Records for the exercise:
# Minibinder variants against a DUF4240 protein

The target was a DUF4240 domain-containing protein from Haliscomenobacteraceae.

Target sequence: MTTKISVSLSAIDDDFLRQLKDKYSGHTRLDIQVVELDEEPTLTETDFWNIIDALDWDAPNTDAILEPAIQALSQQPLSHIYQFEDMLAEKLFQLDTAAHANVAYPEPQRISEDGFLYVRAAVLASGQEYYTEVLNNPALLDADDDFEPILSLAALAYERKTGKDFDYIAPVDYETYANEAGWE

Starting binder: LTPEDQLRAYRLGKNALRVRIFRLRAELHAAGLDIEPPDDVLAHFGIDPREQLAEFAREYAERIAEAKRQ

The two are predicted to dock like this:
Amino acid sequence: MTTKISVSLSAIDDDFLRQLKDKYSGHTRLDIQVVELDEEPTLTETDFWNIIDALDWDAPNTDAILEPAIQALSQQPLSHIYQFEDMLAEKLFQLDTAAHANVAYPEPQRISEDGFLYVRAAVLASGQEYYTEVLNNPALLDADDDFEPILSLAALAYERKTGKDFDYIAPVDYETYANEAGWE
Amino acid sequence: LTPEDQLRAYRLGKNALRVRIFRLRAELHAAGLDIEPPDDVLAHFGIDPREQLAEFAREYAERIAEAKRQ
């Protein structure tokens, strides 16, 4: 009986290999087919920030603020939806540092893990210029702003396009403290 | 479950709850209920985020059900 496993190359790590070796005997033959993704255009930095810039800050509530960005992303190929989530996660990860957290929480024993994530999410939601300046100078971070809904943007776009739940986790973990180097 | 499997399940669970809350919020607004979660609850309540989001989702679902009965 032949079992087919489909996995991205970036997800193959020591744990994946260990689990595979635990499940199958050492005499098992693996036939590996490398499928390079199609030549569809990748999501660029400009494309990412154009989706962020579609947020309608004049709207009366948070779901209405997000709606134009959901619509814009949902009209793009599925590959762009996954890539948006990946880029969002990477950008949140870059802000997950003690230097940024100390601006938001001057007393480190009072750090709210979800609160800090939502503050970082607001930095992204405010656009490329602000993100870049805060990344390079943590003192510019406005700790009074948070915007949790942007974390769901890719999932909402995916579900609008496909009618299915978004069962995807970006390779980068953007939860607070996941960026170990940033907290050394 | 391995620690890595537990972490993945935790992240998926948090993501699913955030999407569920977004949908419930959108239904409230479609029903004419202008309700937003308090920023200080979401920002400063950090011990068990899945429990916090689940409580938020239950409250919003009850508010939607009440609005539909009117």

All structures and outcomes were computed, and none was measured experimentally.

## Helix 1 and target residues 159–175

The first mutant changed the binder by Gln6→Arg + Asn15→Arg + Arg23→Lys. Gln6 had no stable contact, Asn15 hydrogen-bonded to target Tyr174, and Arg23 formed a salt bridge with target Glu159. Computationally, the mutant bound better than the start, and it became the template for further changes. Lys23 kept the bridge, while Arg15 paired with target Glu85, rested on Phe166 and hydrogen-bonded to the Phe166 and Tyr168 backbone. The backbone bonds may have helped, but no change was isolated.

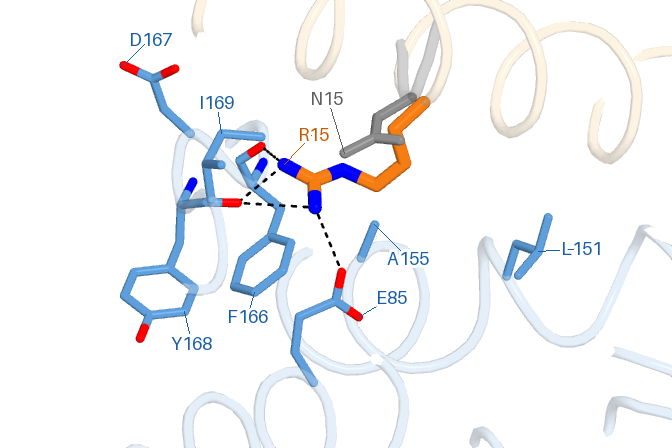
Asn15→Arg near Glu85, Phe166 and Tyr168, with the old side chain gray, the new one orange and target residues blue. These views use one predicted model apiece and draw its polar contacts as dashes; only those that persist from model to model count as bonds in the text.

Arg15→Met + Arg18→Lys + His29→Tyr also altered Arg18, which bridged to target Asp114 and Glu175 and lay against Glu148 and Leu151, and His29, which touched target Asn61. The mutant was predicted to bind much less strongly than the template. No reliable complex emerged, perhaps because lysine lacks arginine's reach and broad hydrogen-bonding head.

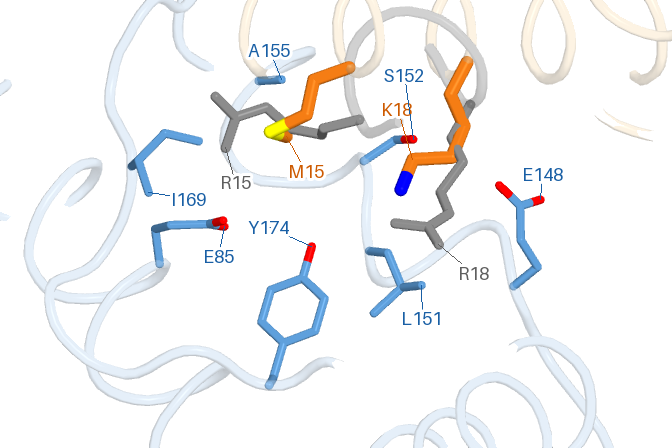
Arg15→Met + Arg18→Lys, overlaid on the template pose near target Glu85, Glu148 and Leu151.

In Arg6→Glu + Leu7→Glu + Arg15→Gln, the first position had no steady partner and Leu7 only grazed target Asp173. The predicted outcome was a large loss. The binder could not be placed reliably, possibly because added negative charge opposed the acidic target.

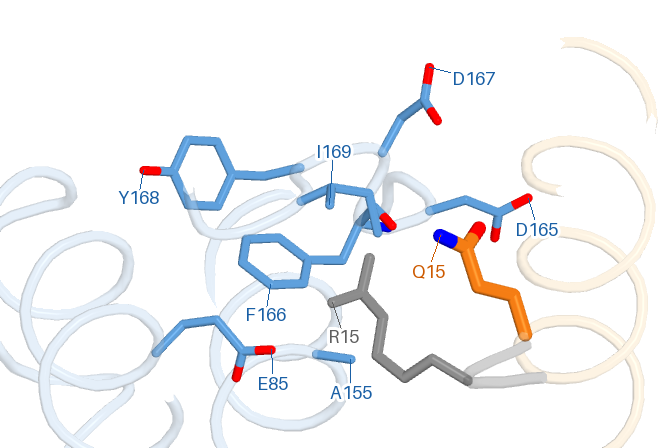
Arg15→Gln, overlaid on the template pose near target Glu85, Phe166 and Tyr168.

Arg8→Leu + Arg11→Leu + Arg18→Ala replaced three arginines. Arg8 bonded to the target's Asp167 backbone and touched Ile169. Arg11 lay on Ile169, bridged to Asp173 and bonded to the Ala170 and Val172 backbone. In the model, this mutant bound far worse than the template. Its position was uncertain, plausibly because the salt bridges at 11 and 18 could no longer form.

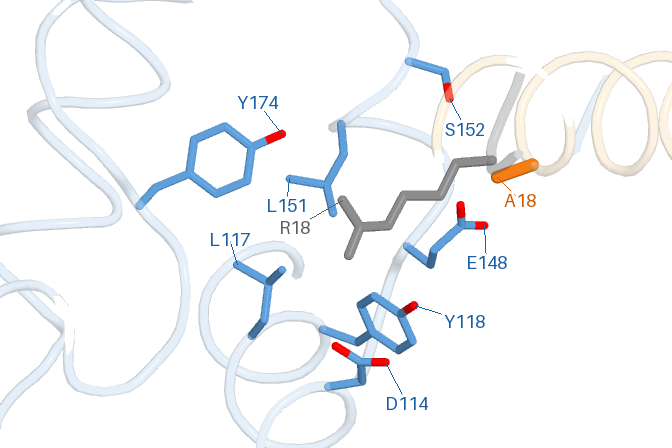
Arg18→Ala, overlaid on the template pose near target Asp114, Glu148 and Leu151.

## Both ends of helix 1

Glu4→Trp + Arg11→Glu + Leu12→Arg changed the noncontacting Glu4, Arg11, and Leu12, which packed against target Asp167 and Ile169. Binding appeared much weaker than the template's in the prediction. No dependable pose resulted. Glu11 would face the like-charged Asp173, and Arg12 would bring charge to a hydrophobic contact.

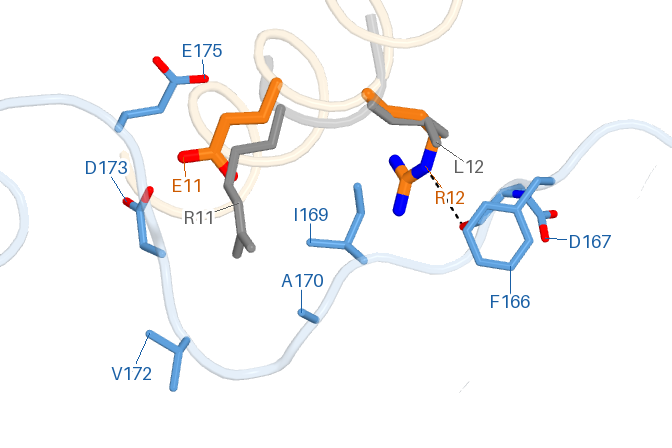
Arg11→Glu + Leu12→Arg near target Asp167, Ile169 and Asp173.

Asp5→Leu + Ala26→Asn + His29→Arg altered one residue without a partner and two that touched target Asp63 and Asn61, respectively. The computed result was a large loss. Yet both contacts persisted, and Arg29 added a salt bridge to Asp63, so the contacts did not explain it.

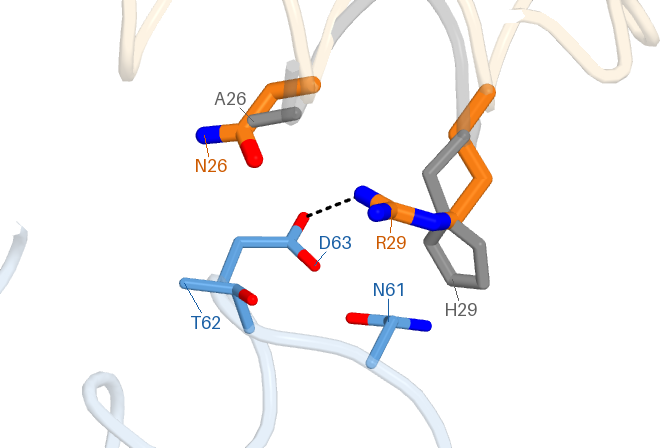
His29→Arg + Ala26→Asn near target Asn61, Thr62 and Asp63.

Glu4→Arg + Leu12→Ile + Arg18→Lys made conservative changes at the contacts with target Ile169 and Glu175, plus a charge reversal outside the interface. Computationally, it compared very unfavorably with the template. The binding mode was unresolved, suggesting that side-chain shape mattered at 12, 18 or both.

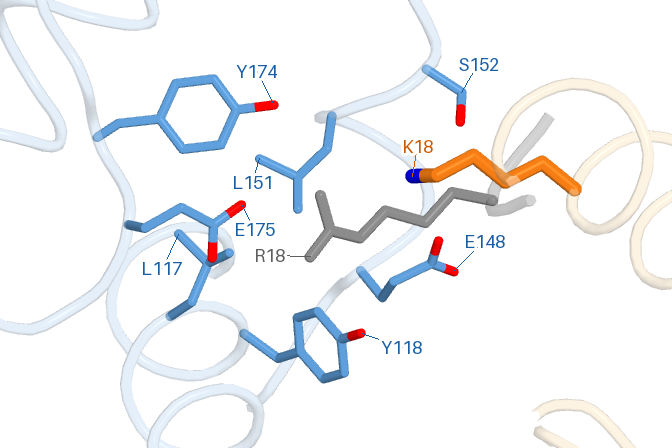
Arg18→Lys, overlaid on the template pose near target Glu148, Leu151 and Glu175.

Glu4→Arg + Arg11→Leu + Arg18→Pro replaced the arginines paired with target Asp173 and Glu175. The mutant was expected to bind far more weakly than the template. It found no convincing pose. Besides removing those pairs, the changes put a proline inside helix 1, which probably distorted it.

Problem description: Select the lines in this material that hold the word "Amino", leaving none out.

Reply:
Amino acid sequence: MTTKISVSLSAIDDDFLRQLKDKYSGHTRLDIQVVELDEEPTLTETDFWNIIDALDWDAPNTDAILEPAIQALSQQPLSHIYQFEDMLAEKLFQLDTAAHANVAYPEPQRISEDGFLYVRAAVLASGQEYYTEVLNNPALLDADDDFEPILSLAALAYERKTGKDFDYIAPVDYETYANEAGWE
Amino acid sequence: LTPEDQLRAYRLGKNALRVRIFRLRAELHAAGLDIEPPDDVLAHFGIDPREQLAEFAREYAERIAEAKRQ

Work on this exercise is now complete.